Only one in three fertilizations leads to a successful pregnancy. Many embryos fail to progress beyond early development. Cell biologists at the Max Planck Institute (MPI) for Biophysical Chemistry in Göttingen (Germany), together with researchers at the Institute of Farm Animal Genetics in Mariensee and other international colleagues, have now developed a new model system for studying early embryonic development. With the help of this system, they discovered that errors often occur when the genetic material from each parent combines immediately after fertilization. This is due to a remarkably inefficient process.
Human somatic cells typically have 46 chromosomes, which together carry the genetic information. These chromosomes are first brought together at fertilization, 23 from the father's sperm, and 23 from the mother's egg. After fertilization, the parental chromosomes initially exist in two separate compartments, known as pronuclei. These pronuclei slowly move towards each other until they come into contact. The pronuclear envelopes then dissolve, and the parental chromosomes unite.
The majority of human embryos, however, end up with an incorrect number of chromosomes. These embryos are often not viable, making erroneous genome unification a leading cause of miscarriage and infertility.
"About 10 to 20 percent of embryos that have an incorrect number of chromosomes result from the egg already containing too few or too many chromosomes prior to fertilization. This we already knew," explains Melina Schuh, director at the MPI for Biophysical Chemistry. "But how does this problem arise in so many more embryos? The time immediately after the sperm and egg unite - the so-called zygote stage - seemed to be an extremely critical phase for the embryo's development. We wanted to find out why this is the case."

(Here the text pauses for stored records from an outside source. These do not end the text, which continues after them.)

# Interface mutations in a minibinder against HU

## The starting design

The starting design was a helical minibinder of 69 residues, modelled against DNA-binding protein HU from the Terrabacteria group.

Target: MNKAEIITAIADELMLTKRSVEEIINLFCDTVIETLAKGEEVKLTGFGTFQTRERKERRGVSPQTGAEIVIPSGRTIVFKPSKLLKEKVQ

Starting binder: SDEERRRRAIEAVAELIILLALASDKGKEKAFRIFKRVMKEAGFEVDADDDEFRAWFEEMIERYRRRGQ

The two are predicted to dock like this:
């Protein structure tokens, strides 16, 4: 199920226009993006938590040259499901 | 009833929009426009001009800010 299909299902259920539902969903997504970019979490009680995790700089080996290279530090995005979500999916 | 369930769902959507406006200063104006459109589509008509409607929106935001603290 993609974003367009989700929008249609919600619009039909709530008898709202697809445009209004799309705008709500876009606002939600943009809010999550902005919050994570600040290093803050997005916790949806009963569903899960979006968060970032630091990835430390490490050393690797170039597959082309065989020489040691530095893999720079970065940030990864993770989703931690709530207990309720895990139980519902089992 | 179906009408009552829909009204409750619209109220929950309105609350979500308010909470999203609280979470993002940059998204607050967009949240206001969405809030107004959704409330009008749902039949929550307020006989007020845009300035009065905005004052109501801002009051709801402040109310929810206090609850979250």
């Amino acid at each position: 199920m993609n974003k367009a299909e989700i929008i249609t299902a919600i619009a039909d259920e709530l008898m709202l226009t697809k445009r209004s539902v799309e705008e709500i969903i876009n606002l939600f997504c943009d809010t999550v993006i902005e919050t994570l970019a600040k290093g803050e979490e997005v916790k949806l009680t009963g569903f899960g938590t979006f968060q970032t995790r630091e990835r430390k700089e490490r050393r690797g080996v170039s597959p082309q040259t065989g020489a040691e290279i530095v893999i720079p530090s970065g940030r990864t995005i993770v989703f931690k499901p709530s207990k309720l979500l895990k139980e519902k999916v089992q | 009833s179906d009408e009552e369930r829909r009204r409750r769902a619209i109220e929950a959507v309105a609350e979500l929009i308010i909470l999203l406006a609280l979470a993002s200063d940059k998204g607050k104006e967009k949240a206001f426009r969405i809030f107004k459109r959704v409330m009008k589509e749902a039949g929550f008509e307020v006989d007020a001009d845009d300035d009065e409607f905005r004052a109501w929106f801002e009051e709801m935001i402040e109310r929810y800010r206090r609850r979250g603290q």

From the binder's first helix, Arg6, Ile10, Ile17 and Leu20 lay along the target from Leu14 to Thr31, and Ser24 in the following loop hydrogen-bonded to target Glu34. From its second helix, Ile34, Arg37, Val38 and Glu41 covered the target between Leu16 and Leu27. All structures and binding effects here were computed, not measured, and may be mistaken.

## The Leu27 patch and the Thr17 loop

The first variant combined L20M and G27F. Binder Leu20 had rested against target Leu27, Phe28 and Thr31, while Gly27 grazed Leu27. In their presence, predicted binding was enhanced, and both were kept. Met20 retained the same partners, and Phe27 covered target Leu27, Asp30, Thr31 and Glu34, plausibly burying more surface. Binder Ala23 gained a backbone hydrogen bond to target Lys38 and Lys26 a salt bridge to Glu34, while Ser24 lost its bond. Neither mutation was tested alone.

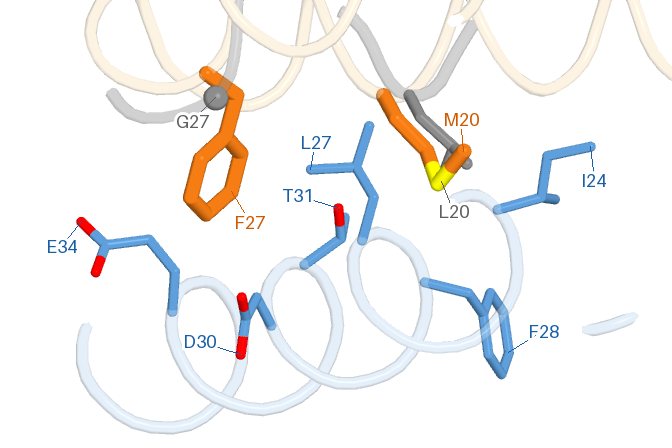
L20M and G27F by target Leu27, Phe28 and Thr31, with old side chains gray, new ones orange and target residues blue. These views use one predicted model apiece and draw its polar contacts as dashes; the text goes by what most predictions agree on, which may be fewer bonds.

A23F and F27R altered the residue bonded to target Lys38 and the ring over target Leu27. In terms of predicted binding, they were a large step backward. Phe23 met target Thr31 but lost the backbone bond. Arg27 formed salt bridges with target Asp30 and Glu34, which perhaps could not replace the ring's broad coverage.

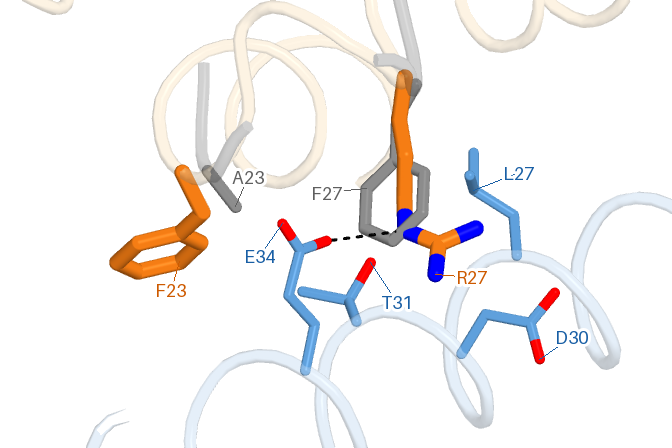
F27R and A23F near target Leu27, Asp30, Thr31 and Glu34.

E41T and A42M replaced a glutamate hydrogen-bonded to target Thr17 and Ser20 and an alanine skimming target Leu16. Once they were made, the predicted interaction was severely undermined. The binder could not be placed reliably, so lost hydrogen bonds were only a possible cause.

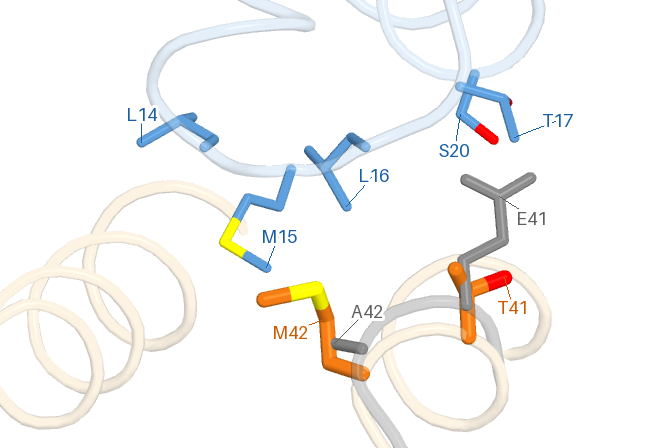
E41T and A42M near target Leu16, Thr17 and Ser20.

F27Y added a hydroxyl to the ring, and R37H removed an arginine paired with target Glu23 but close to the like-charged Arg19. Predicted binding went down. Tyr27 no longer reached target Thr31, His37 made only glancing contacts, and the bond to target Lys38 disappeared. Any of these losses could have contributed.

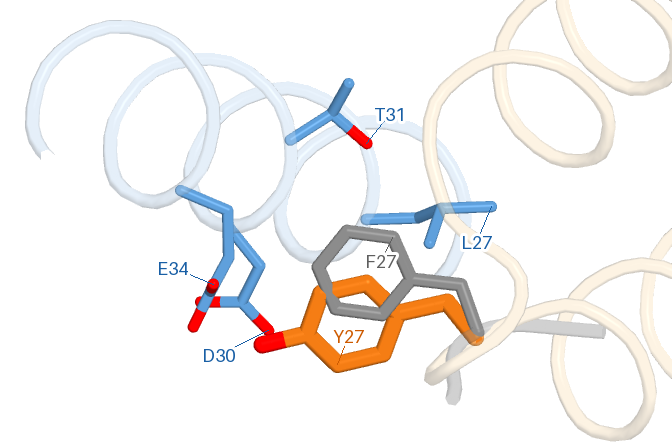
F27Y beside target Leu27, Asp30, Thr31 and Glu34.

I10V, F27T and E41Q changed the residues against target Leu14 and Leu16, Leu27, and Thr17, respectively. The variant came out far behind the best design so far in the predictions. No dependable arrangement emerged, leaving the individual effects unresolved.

Insights from a new model system
For their investigations, the scientists analyzed microscopy videos of human zygotes that had been recorded by a laboratory in England. They additionally set out to find a new model organism suitable for studying early embryonic development in detail. "Together with our collaboration partners at the Institute of Farm Animal Genetics, we developed methods for studying live bovine embryos, which closely resemble human embryos," explains Tommaso Cavazza, a scientist in Schuh's department. "The timing of the first cell divisions is comparable in human and bovine embryos. Furthermore, the frequency of chromosomes distributing incorrectly is about the same in both systems." Another advantage of this model system is: The scientists obtained the eggs from which the bovine embryos developed from slaughterhouse waste, so no additional animals had to be sacrificed.
Schuh's team fertilized the bovine eggs in vitro and then used live-cell microscopy to track how the parental genetic material unites. They found that the parental chromosomes cluster at the interface between the two pronuclei. In some zygotes, however, the researchers noticed that individual chromosomes failed to do so. As a result, these chromosomes were 'lost' when the parental genomes united, leaving the resulting nuclei with too few chromosomes. These zygotes soon showed developmental defects.
"The clustering of chromosomes at the pronuclear interface seems to be an extremely important step," Cavazza explains. "If clustering fails, the zygotes often make errors that are incompatible with healthy embryo development."
Dependent on an inefficient process
But why do parental chromosomes often fail to cluster correctly? The Max Planck researchers were able to uncover that as well, as Cavazza reports: "Components of the cytoskeleton and the nuclear envelope control chromosome movement within the pronuclei. Intriguingly, these elements also steer the two pronuclei towards each other. So we are dealing with two closely linked processes that are essential, but often go wrong. Thus, whether an embryo will develop healthily or not depends on a remarkably inefficient process."
The scientists' findings are also relevant for in vitro fertilization in humans. It has been discussed for some time whether the accumulation of the so-called nucleoli at the pronuclear interface in human zygotes could be used as an indicator for the chance of successful fertilization. Zygotes in which these pronuclear components all cluster at the interface have a better chance of developing successfully, and could therefore be preferentially used for fertility treatment. "Our observation that chromosomes need to cluster at the interface to guarantee healthy embryo development supports this selection criterion," Schuh says.